Normalize Atheism Campaign

I recently encountered a movement underway on social media called “Normalize Atheism.” According to the website of the same name, the movement started a couple of years ago, but it seems to have picked up more speed recently. The basic idea is that atheists post a picture of themselves on social media, using the hashtag #normalizeatheism, to demonstrate that atheists are just like everyone else.

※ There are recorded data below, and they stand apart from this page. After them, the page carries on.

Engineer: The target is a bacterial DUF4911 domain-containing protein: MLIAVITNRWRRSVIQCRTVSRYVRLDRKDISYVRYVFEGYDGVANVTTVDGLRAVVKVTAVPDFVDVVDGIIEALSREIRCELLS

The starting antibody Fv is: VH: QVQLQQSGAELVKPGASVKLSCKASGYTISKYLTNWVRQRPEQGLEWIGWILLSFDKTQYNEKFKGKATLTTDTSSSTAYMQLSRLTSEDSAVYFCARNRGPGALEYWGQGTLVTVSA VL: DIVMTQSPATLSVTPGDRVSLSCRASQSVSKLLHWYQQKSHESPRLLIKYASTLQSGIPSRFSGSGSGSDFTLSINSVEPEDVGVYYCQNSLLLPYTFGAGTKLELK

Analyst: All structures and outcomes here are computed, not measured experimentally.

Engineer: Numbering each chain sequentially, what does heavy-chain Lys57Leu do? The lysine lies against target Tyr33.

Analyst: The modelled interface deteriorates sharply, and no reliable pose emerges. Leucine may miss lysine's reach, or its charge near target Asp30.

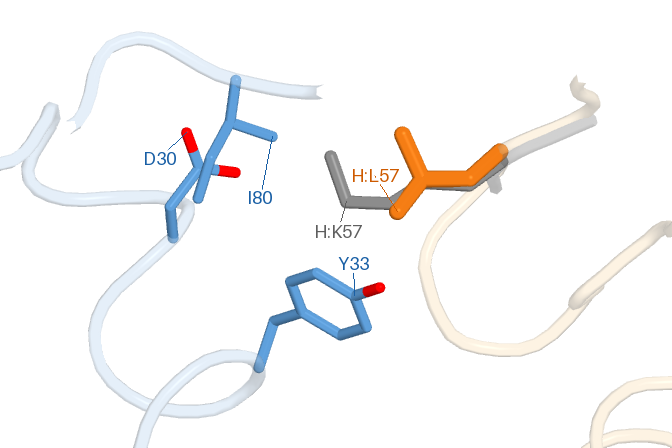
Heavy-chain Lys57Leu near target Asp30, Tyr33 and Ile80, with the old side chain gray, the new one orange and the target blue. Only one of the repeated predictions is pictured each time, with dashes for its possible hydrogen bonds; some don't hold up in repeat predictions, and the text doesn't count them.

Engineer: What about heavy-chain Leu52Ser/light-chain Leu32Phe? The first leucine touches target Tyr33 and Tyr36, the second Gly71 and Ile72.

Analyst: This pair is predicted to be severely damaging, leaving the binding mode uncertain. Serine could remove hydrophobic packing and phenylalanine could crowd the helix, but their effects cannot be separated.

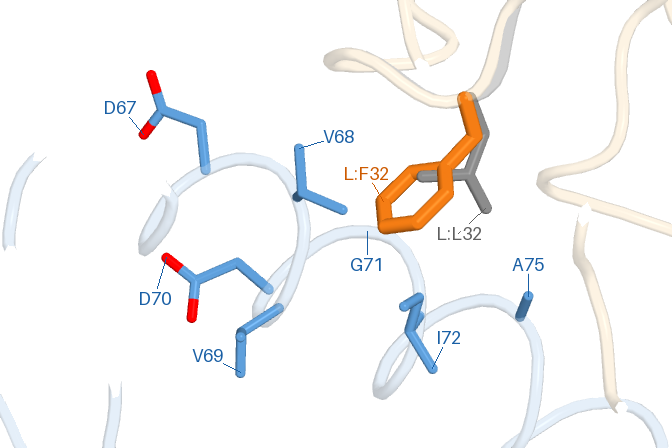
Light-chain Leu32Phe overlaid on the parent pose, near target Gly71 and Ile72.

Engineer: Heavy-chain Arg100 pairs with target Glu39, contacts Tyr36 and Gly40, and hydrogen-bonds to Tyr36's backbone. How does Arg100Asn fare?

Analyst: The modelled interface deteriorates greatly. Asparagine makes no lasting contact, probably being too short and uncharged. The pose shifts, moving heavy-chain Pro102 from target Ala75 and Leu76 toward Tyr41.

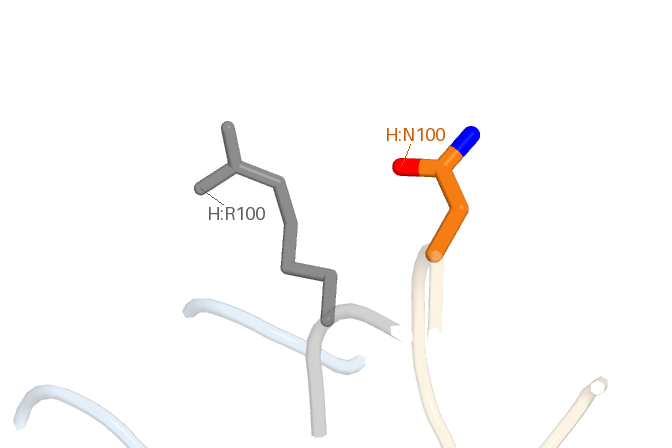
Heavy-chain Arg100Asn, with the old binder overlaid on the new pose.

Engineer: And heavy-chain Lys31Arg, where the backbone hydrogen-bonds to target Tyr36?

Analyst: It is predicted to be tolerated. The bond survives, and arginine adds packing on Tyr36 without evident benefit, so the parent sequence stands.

Why is that necessary? The website explains:

Even in countries where church and state are kept separate and mainstream religious practice is fairly moderate, atheists are marginalized, stigmatized, or simply ignored. And that’s a problem. Because if we want our society to be just, pluralistic, and inclusive, there needs to be space not only for the many varieties of religious believers, but also for those of us who don’t believe. This isn’t an easy problem to solve…it’s a very old problem. Solving it will require changing the way atheists are perceived by the societies in which we live. And the first step toward realizing that change is reminding everyone else that we’re here. It doesn’t demand any particular political affiliation, it doesn’t necessitate the acceptance of a specific ideology. All it requires is for all of us who are able to speak up and say, ‘I’m an atheist. And I think it’s time for us to #NormalizeAtheism.’”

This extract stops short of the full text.